> Exercise
Look through the data that follows and copy each line with the string "MNKDYVLLITSPGIGKGEEKLGKKLMTSYLHCLNEGEDLPSHILFLHEGVKLVVEETPVLTLLQSLAAKGVKILACGTCLDYFQIKDQVKVGEIGNMYGTRDILAWAGKVITIG".

Extracted data entries
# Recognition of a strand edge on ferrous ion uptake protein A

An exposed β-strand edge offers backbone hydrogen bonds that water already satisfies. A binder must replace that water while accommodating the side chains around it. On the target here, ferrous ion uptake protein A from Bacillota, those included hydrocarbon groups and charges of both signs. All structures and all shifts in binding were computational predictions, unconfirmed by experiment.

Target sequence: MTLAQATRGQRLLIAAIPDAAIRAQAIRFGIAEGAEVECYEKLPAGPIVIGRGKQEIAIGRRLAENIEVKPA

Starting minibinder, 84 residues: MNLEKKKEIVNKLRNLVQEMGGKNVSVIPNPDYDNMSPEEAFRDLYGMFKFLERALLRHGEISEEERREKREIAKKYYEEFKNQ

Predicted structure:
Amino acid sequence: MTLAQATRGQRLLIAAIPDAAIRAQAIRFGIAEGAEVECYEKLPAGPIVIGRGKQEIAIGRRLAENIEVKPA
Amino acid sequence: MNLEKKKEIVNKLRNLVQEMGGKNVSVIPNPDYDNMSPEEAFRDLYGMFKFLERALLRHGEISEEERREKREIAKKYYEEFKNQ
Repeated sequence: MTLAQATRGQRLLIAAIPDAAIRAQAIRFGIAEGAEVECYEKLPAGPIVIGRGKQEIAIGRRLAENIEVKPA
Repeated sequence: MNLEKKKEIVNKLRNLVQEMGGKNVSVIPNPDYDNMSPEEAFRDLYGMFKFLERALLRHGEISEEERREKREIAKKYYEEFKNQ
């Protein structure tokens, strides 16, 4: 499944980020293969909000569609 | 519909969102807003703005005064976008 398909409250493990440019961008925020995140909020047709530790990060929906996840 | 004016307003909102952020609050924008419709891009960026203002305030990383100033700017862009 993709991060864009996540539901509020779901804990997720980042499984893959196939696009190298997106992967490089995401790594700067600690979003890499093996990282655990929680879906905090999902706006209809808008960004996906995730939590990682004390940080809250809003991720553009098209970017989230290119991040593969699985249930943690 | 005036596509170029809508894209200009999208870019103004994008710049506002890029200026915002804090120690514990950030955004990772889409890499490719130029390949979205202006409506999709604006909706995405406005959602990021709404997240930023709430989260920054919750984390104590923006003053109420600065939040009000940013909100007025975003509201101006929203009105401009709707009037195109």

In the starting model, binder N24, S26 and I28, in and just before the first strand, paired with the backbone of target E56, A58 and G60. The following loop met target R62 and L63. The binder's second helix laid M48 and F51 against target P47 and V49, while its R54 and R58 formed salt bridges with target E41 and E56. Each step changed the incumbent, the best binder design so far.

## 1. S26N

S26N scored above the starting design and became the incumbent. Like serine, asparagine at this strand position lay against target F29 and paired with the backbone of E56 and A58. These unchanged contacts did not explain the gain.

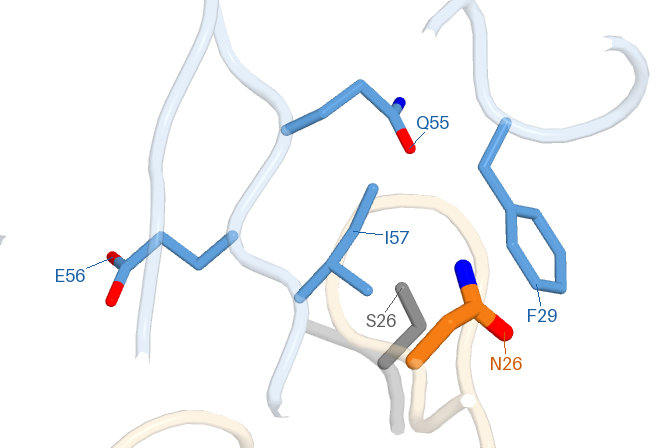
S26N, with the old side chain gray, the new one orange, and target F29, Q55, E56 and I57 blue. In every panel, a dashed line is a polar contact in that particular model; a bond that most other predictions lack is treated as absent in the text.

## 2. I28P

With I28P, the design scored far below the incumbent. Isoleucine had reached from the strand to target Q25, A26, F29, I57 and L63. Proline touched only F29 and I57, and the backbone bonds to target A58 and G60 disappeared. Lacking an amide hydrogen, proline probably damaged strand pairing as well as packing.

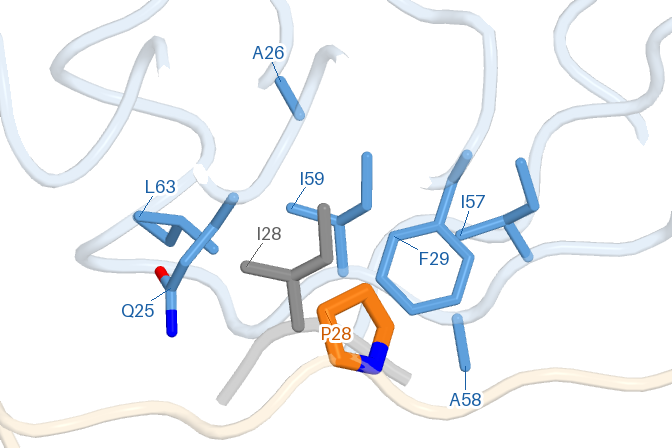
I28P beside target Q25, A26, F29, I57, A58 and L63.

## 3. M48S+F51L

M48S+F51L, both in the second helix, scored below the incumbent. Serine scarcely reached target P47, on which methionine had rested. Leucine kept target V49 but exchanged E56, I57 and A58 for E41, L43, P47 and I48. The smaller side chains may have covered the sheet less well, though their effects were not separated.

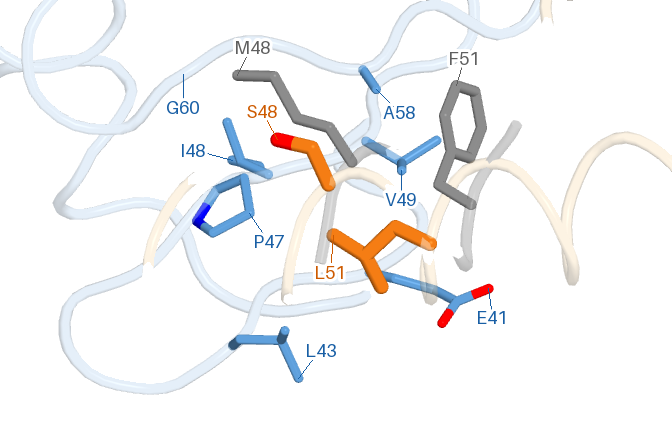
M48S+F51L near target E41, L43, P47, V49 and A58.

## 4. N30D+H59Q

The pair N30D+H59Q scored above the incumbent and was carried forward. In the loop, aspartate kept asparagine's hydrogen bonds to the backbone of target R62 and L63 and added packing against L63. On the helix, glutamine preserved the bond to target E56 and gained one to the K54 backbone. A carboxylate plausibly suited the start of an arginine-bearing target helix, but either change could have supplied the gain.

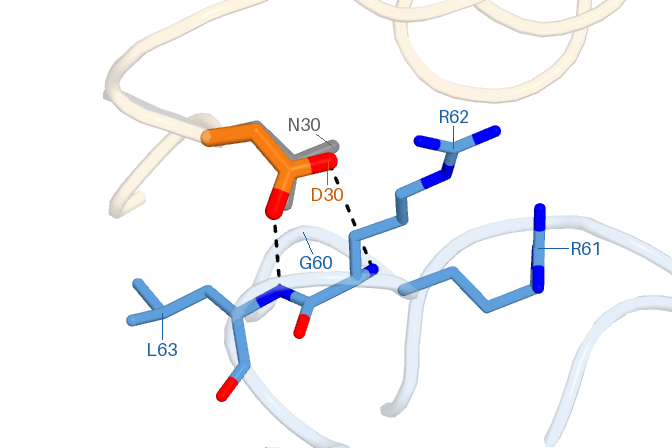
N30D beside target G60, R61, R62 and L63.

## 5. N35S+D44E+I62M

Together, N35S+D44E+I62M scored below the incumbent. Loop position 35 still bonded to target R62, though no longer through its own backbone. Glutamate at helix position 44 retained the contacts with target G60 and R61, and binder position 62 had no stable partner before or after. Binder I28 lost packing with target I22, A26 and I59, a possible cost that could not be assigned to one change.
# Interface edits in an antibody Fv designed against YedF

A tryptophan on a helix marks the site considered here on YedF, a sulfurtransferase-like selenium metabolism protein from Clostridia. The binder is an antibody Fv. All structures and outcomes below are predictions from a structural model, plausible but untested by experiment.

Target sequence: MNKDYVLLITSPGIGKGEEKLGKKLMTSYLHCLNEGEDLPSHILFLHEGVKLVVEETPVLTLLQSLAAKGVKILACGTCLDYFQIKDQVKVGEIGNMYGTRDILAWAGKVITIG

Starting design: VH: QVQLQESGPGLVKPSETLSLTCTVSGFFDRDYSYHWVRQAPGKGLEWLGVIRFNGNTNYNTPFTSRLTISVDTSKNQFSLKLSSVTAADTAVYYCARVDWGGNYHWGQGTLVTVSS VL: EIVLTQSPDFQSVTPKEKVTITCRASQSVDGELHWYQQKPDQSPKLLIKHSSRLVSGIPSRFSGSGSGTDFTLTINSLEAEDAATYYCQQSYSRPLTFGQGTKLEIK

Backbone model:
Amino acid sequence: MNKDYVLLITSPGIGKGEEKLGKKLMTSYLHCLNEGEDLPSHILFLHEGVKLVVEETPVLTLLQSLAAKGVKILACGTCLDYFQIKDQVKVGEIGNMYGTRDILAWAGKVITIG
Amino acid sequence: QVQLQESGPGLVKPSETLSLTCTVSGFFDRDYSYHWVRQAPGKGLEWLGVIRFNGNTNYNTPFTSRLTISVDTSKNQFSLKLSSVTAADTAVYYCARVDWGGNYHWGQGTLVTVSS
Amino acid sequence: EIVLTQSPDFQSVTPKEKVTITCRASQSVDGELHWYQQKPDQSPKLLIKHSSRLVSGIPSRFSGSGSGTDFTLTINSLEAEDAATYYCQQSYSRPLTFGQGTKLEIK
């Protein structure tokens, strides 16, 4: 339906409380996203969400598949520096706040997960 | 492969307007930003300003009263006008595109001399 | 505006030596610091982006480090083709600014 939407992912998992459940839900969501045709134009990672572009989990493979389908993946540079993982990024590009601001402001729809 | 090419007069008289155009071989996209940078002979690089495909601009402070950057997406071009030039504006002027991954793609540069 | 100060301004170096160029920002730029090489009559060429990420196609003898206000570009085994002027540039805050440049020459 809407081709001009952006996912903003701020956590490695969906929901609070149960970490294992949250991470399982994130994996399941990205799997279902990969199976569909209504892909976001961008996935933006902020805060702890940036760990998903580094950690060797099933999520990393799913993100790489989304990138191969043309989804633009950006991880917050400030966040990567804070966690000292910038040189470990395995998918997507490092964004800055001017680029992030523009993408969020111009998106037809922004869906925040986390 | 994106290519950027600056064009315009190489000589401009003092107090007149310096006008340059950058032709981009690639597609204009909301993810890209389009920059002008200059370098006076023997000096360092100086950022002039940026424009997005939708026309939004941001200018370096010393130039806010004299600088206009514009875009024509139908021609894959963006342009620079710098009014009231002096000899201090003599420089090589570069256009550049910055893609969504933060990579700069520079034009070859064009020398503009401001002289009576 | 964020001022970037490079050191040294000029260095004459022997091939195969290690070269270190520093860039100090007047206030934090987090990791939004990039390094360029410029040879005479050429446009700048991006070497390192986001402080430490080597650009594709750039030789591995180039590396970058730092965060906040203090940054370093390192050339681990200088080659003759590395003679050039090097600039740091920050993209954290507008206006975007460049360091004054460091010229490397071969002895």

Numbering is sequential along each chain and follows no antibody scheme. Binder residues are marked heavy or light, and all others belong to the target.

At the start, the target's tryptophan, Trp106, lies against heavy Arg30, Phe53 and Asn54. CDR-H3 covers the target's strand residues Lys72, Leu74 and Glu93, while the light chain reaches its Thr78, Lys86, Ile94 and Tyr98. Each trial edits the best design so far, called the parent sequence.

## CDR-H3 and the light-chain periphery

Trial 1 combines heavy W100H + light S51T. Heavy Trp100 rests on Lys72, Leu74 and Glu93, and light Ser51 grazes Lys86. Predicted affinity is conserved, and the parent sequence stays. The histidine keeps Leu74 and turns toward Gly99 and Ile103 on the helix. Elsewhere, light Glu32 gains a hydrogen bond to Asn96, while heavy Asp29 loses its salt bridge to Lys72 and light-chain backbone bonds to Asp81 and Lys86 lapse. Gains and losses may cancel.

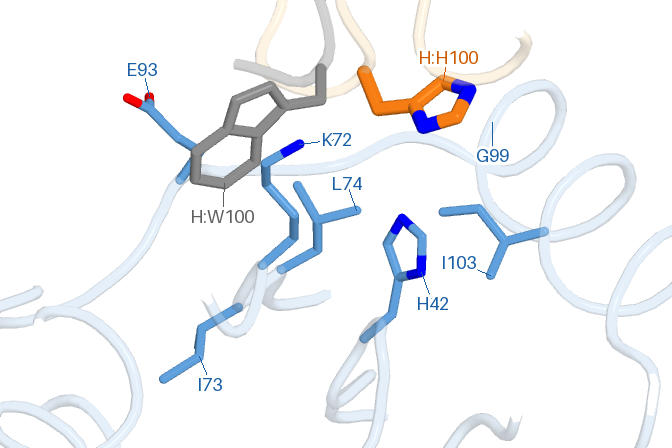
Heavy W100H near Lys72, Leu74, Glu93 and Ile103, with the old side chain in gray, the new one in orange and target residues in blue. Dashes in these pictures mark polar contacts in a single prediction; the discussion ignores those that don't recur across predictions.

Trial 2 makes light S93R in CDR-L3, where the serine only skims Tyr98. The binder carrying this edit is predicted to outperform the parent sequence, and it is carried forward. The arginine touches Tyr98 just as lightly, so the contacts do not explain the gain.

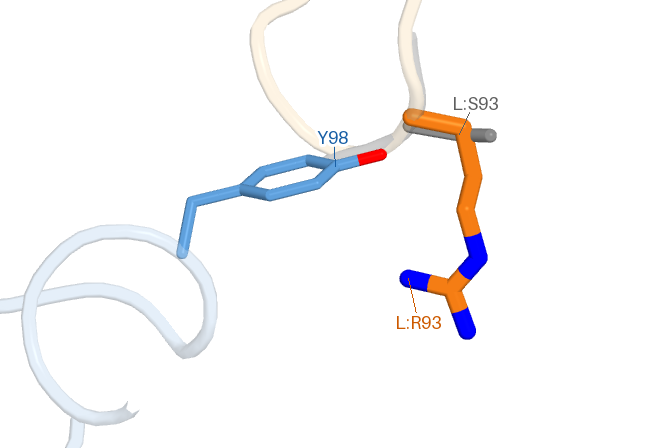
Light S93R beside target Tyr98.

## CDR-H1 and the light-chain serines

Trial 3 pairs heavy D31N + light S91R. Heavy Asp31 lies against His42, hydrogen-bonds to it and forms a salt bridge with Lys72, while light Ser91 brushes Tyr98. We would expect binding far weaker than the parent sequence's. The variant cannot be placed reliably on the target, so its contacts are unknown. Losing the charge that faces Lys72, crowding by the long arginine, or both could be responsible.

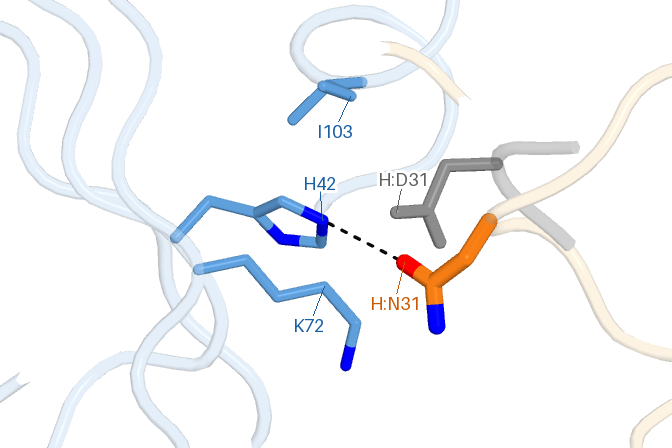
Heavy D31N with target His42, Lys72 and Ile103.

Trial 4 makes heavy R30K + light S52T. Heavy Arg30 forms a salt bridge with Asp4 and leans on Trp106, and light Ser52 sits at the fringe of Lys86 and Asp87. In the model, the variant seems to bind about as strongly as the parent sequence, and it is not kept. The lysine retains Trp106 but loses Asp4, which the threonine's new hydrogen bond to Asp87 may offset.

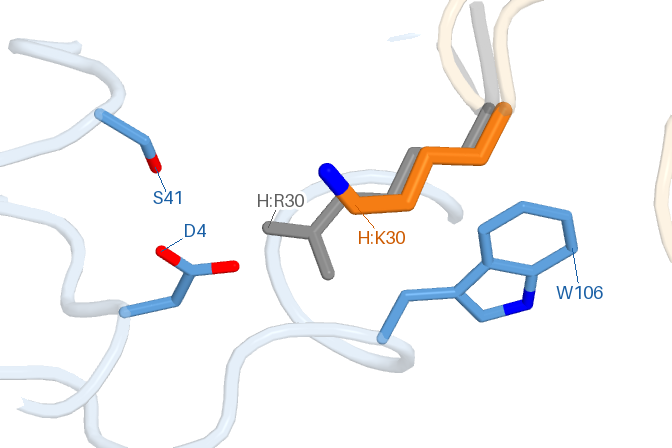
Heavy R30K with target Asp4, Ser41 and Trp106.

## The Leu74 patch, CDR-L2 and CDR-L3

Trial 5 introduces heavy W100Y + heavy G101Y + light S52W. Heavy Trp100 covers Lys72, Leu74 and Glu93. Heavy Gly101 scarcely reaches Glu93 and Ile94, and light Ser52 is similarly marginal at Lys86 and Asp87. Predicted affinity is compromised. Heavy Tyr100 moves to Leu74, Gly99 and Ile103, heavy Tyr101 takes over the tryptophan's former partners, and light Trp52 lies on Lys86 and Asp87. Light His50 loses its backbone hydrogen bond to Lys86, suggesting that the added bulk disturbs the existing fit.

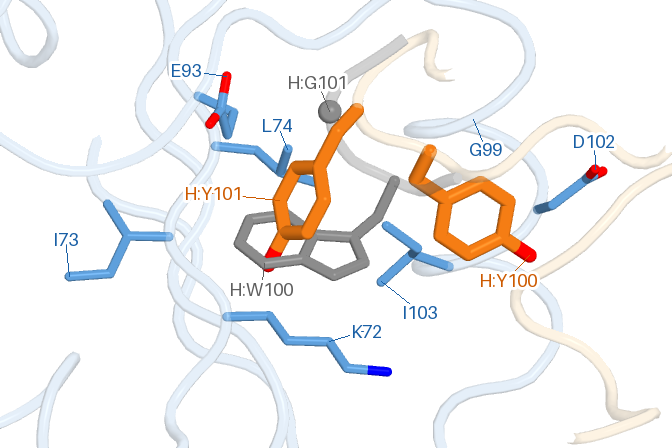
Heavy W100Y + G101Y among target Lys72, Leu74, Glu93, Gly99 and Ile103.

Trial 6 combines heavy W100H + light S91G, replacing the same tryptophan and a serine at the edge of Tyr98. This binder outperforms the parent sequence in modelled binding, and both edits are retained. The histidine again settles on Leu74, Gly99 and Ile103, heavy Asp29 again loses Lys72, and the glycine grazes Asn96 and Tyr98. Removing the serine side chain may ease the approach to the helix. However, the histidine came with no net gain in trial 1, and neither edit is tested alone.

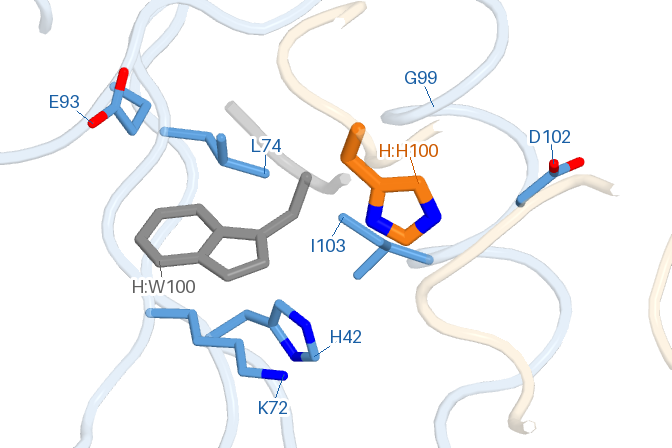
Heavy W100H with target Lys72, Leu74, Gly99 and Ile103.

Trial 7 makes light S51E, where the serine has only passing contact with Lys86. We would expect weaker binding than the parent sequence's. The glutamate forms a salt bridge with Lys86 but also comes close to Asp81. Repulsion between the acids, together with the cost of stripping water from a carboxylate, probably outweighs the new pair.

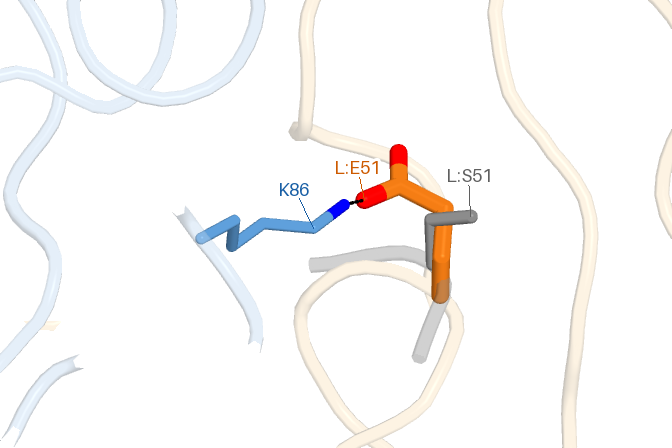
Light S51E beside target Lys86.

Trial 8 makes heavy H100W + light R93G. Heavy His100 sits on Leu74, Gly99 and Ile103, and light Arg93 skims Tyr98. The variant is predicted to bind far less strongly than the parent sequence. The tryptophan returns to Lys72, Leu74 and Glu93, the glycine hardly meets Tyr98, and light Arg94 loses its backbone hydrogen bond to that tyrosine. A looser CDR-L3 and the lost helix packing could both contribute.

> Response area
Target sequence: MNKDYVLLITSPGIGKGEEKLGKKLMTSYLHCLNEGEDLPSHILFLHEGVKLVVEETPVLTLLQSLAAKGVKILACGTCLDYFQIKDQVKVGEIGNMYGTRDILAWAGKVITIG
Amino acid sequence: MNKDYVLLITSPGIGKGEEKLGKKLMTSYLHCLNEGEDLPSHILFLHEGVKLVVEETPVLTLLQSLAAKGVKILACGTCLDYFQIKDQVKVGEIGNMYGTRDILAWAGKVITIG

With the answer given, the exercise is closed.